INFORMATION —
________________________________________
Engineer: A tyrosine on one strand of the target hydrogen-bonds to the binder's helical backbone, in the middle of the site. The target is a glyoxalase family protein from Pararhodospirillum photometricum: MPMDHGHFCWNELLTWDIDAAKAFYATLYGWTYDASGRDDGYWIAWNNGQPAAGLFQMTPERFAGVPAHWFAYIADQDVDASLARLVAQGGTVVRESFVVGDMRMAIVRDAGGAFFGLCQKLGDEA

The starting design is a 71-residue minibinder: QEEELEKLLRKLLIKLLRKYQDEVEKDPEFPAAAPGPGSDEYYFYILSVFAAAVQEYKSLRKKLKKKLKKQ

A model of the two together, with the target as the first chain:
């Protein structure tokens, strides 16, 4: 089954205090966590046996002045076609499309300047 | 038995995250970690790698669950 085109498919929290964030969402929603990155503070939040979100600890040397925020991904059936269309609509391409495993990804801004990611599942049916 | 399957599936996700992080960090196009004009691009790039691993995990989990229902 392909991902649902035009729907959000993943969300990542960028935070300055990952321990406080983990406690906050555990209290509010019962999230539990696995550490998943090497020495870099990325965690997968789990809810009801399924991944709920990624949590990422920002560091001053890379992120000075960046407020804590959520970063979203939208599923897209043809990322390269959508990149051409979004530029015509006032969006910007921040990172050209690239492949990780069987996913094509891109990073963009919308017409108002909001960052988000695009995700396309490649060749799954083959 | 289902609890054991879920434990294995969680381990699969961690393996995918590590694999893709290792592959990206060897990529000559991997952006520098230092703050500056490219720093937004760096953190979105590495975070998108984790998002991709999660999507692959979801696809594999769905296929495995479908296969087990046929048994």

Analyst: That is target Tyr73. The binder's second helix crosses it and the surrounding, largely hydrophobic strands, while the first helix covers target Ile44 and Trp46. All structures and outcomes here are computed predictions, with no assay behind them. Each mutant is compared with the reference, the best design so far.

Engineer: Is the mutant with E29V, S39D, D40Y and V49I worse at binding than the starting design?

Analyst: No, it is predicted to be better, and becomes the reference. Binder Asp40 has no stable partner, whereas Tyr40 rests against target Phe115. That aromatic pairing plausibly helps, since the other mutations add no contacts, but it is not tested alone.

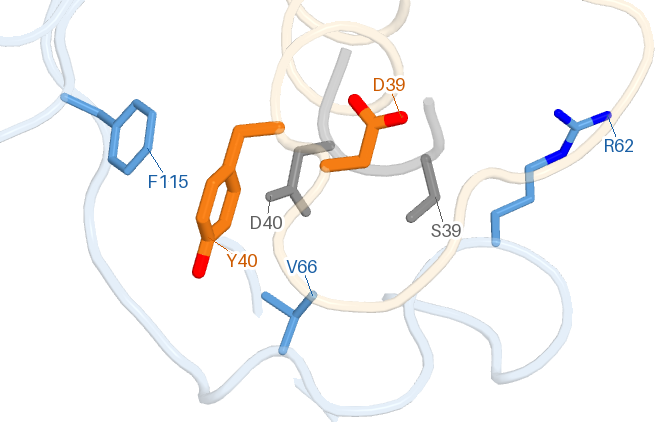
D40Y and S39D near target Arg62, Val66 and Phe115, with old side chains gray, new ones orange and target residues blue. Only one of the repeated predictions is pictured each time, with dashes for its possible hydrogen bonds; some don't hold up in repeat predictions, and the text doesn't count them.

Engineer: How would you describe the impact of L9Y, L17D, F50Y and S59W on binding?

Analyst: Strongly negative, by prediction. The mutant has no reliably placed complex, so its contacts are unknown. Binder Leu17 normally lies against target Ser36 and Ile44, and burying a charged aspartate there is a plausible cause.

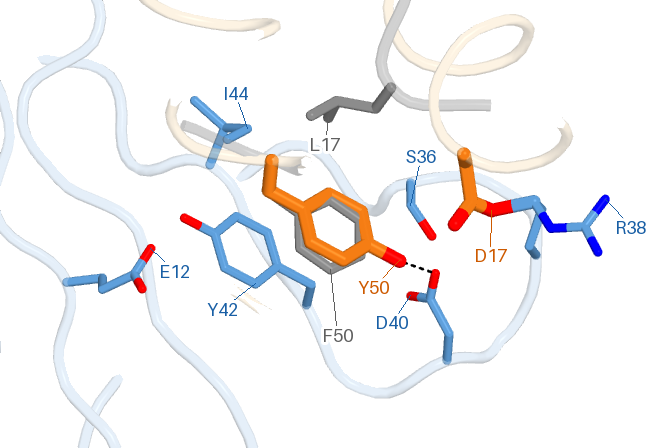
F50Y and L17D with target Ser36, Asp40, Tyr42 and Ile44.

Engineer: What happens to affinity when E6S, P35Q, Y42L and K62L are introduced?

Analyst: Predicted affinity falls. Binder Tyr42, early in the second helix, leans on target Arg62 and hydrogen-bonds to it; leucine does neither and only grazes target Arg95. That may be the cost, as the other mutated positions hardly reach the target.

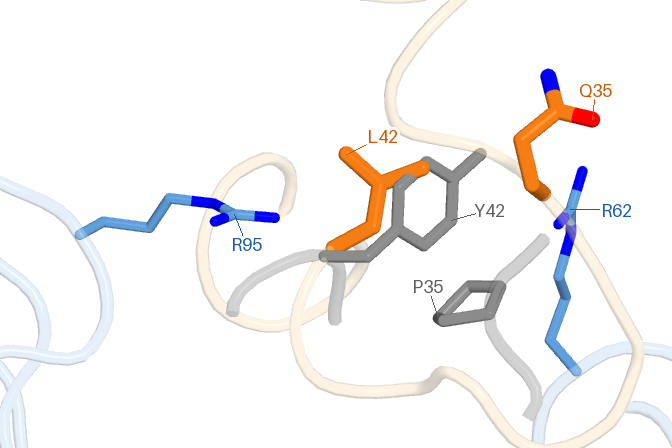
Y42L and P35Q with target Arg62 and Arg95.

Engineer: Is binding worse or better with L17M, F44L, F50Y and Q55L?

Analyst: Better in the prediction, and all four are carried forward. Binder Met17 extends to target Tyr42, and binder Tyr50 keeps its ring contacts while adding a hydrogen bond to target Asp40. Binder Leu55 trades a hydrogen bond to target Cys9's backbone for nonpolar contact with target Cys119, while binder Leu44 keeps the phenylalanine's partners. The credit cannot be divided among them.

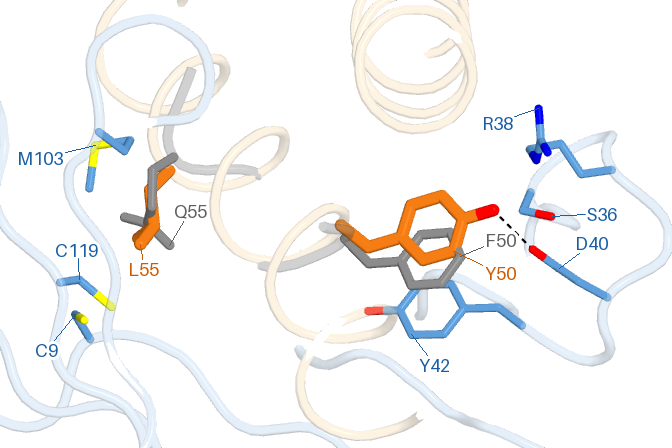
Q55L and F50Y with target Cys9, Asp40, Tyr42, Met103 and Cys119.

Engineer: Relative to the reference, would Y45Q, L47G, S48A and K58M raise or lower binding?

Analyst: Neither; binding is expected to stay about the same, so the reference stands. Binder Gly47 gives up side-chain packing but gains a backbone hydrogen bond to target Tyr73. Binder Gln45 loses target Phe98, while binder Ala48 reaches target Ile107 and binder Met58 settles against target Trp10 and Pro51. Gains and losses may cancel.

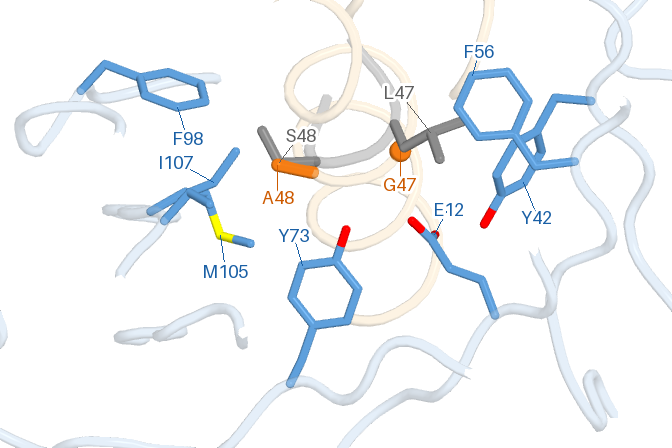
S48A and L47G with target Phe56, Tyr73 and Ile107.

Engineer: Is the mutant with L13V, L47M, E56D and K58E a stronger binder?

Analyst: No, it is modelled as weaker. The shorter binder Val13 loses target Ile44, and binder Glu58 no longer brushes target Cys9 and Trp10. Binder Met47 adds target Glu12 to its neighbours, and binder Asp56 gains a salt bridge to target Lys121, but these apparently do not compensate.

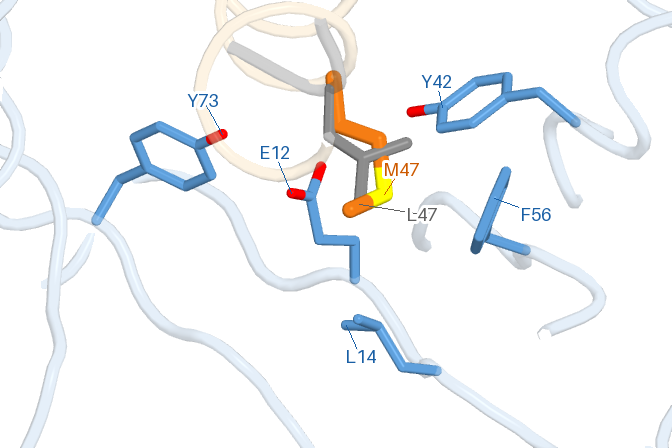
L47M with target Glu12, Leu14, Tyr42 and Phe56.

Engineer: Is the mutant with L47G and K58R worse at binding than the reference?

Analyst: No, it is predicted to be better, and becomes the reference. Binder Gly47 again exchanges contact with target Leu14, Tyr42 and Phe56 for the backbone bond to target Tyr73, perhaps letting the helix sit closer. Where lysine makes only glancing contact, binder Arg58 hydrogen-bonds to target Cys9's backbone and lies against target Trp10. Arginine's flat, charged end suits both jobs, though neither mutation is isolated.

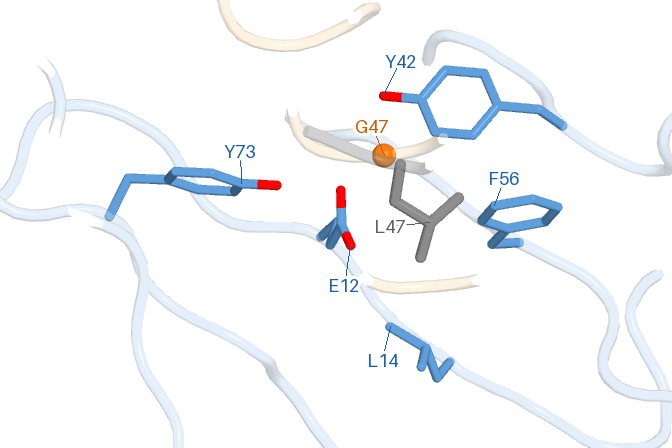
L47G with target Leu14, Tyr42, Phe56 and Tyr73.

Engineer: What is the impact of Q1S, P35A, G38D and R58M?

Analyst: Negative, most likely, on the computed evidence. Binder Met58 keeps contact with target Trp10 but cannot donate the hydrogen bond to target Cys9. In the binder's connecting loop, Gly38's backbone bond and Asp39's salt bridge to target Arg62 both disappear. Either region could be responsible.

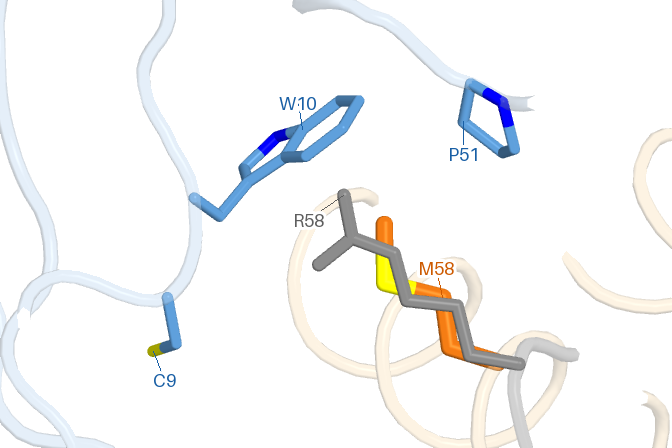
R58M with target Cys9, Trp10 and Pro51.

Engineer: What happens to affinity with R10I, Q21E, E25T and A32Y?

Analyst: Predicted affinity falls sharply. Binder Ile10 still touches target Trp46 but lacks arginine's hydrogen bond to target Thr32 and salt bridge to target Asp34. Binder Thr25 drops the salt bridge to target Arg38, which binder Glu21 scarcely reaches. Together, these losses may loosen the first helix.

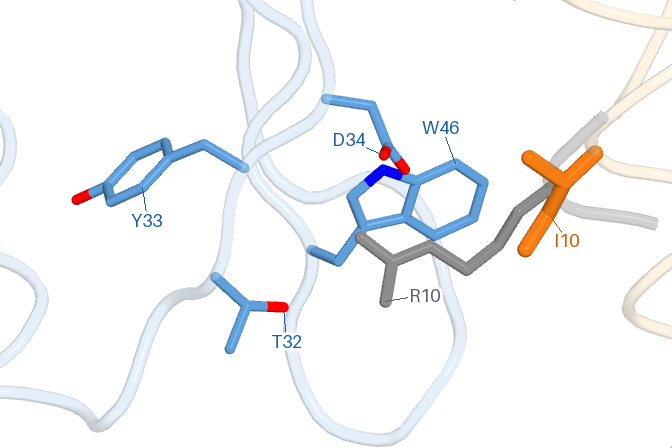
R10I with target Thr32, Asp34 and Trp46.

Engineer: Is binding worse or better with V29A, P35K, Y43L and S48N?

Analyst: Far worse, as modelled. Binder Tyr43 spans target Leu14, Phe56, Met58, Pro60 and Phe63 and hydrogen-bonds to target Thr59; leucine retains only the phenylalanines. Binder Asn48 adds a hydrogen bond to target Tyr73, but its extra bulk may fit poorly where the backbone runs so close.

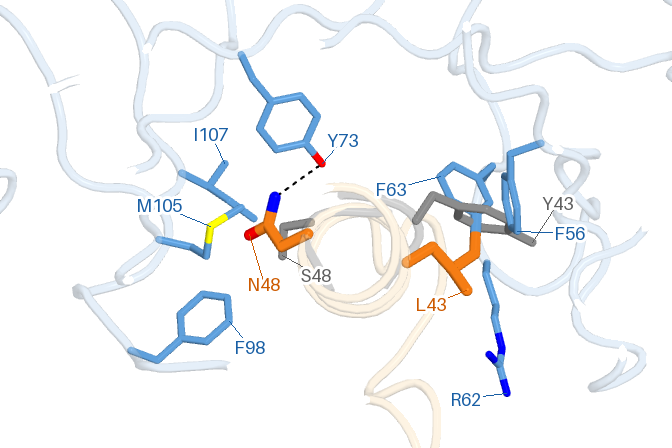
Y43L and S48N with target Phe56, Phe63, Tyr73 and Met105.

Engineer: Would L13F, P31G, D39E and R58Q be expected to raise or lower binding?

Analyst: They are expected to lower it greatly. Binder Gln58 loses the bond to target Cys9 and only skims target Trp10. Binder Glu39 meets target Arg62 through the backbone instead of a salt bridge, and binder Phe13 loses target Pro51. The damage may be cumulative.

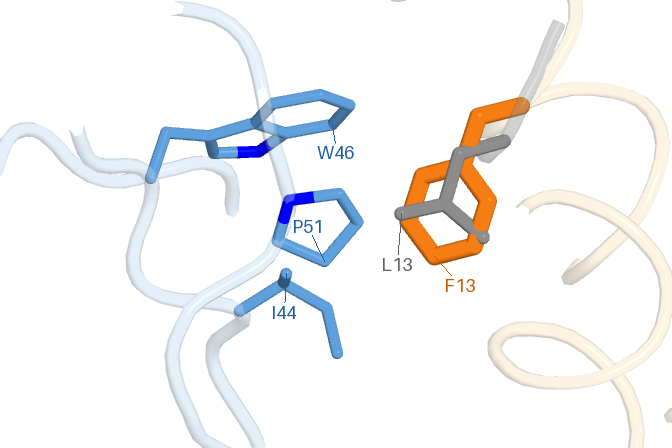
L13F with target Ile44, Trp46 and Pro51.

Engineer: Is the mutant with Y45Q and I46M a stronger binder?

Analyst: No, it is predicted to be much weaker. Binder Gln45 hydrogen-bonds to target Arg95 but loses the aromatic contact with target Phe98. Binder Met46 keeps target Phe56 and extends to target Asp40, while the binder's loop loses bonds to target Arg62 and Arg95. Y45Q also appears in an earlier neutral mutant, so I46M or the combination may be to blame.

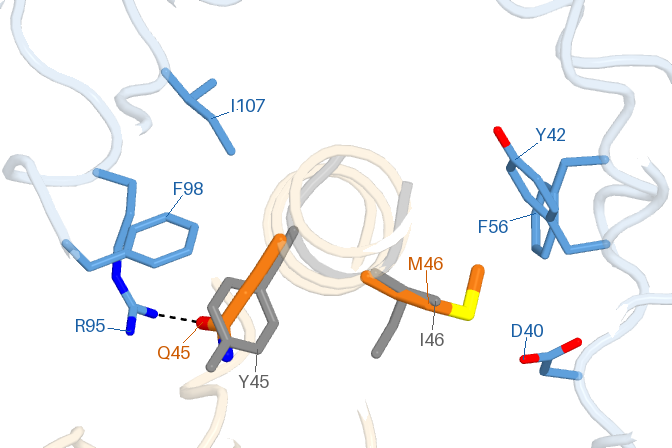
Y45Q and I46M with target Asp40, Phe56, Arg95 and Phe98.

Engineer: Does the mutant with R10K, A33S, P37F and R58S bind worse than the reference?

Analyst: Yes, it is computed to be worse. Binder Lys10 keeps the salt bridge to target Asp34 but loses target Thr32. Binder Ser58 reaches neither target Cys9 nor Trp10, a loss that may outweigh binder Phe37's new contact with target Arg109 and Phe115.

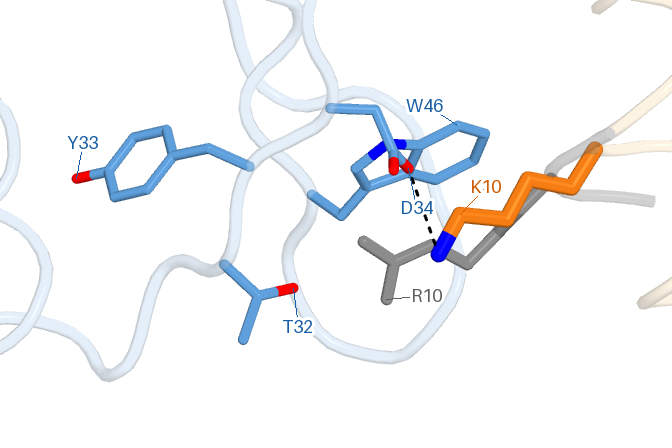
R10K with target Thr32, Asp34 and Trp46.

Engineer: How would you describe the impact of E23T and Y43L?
________________________________________
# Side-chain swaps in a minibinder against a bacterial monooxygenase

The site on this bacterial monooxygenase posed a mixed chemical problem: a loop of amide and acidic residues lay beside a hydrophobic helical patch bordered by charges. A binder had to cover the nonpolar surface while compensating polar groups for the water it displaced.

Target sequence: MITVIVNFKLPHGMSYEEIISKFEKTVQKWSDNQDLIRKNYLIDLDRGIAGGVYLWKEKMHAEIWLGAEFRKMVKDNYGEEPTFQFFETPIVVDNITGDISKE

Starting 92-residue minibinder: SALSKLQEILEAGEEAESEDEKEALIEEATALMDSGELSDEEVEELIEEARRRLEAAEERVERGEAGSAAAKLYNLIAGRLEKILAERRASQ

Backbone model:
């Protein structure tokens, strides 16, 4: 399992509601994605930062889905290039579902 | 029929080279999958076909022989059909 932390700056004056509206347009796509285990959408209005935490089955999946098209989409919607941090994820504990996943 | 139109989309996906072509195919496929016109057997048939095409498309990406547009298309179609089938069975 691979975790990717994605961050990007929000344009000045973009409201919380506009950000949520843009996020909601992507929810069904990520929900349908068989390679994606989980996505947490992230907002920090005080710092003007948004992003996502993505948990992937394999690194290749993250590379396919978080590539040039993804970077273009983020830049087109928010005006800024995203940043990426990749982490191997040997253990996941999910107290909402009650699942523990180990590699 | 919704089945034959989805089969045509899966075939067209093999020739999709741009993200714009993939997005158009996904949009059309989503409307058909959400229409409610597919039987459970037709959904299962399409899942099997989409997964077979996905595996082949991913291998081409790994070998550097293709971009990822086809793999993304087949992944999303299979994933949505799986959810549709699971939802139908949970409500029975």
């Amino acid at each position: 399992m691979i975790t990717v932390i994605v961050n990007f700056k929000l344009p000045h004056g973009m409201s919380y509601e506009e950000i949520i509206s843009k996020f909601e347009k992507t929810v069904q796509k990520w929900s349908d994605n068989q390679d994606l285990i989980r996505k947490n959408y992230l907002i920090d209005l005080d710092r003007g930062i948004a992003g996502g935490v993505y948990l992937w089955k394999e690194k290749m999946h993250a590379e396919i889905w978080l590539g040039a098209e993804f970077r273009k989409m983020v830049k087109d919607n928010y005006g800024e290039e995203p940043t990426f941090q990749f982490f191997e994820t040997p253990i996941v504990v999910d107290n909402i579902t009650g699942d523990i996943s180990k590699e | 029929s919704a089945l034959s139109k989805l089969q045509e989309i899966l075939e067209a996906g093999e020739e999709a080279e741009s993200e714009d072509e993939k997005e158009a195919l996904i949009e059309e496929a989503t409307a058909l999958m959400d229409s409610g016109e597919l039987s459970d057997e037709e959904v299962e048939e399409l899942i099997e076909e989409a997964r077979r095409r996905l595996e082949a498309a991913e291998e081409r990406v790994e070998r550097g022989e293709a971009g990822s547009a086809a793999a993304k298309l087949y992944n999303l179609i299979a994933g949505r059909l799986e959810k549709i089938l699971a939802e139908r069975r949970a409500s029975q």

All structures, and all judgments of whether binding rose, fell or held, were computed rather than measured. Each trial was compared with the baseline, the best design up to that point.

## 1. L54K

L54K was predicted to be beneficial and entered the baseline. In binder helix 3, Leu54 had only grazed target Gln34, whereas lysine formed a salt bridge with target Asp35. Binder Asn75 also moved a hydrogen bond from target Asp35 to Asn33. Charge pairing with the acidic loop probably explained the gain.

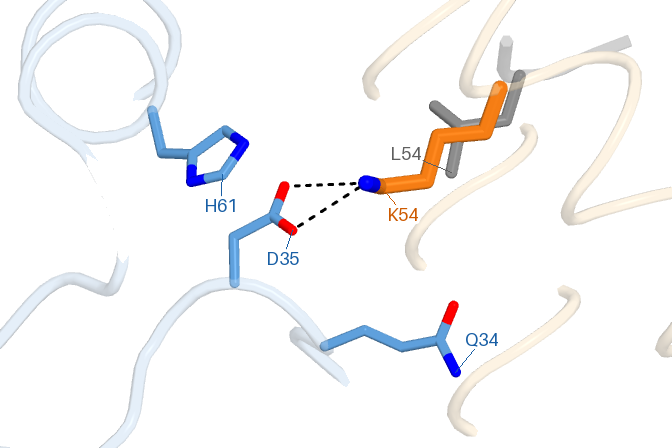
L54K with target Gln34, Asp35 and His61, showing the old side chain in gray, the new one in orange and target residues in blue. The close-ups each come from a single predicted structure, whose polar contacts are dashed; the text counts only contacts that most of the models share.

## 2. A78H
________________________________________
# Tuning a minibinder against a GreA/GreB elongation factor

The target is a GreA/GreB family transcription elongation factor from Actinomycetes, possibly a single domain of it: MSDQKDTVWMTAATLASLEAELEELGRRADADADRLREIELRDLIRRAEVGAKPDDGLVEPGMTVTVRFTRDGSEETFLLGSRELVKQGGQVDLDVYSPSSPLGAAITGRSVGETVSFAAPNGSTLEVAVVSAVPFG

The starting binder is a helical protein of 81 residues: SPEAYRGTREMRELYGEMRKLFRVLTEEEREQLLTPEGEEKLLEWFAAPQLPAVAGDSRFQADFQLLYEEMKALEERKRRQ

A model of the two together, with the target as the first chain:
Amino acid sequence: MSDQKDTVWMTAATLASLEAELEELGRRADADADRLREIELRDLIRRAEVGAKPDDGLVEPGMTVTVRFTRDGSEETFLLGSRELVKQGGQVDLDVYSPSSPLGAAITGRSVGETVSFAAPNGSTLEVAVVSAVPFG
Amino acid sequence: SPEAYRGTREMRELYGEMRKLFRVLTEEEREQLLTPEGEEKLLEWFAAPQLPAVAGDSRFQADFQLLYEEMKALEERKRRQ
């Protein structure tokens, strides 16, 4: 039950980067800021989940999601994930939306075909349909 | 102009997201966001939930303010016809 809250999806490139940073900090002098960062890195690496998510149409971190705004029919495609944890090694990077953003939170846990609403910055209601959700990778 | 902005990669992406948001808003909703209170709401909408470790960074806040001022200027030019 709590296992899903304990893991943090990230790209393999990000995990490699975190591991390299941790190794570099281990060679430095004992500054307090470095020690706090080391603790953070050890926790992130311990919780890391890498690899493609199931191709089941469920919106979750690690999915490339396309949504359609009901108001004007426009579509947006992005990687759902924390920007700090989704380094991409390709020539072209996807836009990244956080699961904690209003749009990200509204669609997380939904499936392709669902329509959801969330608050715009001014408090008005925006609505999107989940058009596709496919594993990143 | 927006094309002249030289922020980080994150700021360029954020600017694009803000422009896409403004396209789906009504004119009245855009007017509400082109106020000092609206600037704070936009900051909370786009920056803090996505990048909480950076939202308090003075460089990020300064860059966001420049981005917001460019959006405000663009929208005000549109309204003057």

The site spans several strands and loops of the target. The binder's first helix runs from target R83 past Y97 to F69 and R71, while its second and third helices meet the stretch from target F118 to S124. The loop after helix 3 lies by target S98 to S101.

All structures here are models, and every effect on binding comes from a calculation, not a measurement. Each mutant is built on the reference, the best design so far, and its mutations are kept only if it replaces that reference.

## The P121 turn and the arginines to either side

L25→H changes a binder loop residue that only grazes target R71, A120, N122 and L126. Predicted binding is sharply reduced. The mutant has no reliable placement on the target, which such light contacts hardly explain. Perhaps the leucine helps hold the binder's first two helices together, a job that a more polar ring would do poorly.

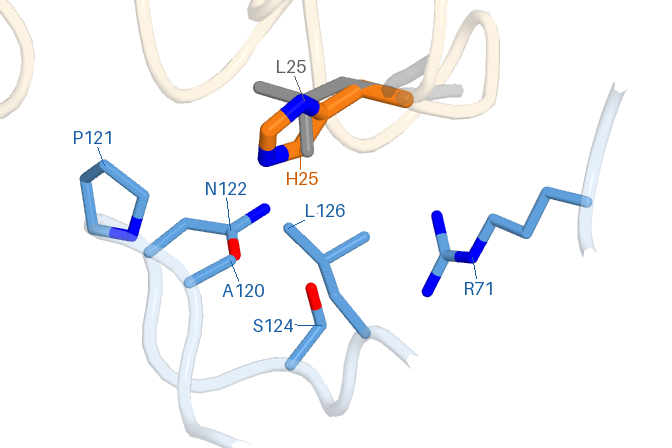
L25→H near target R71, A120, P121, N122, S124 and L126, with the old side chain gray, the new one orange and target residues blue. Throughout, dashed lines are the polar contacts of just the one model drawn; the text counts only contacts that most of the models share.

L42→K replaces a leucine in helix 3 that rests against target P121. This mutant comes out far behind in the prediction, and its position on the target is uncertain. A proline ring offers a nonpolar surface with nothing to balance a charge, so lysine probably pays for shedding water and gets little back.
________________________________________
WHAT YOU SHOULD DO —
Tally the lines in the listing that contain the string "most", then report that tally alone.

TASK SOLUTION —
3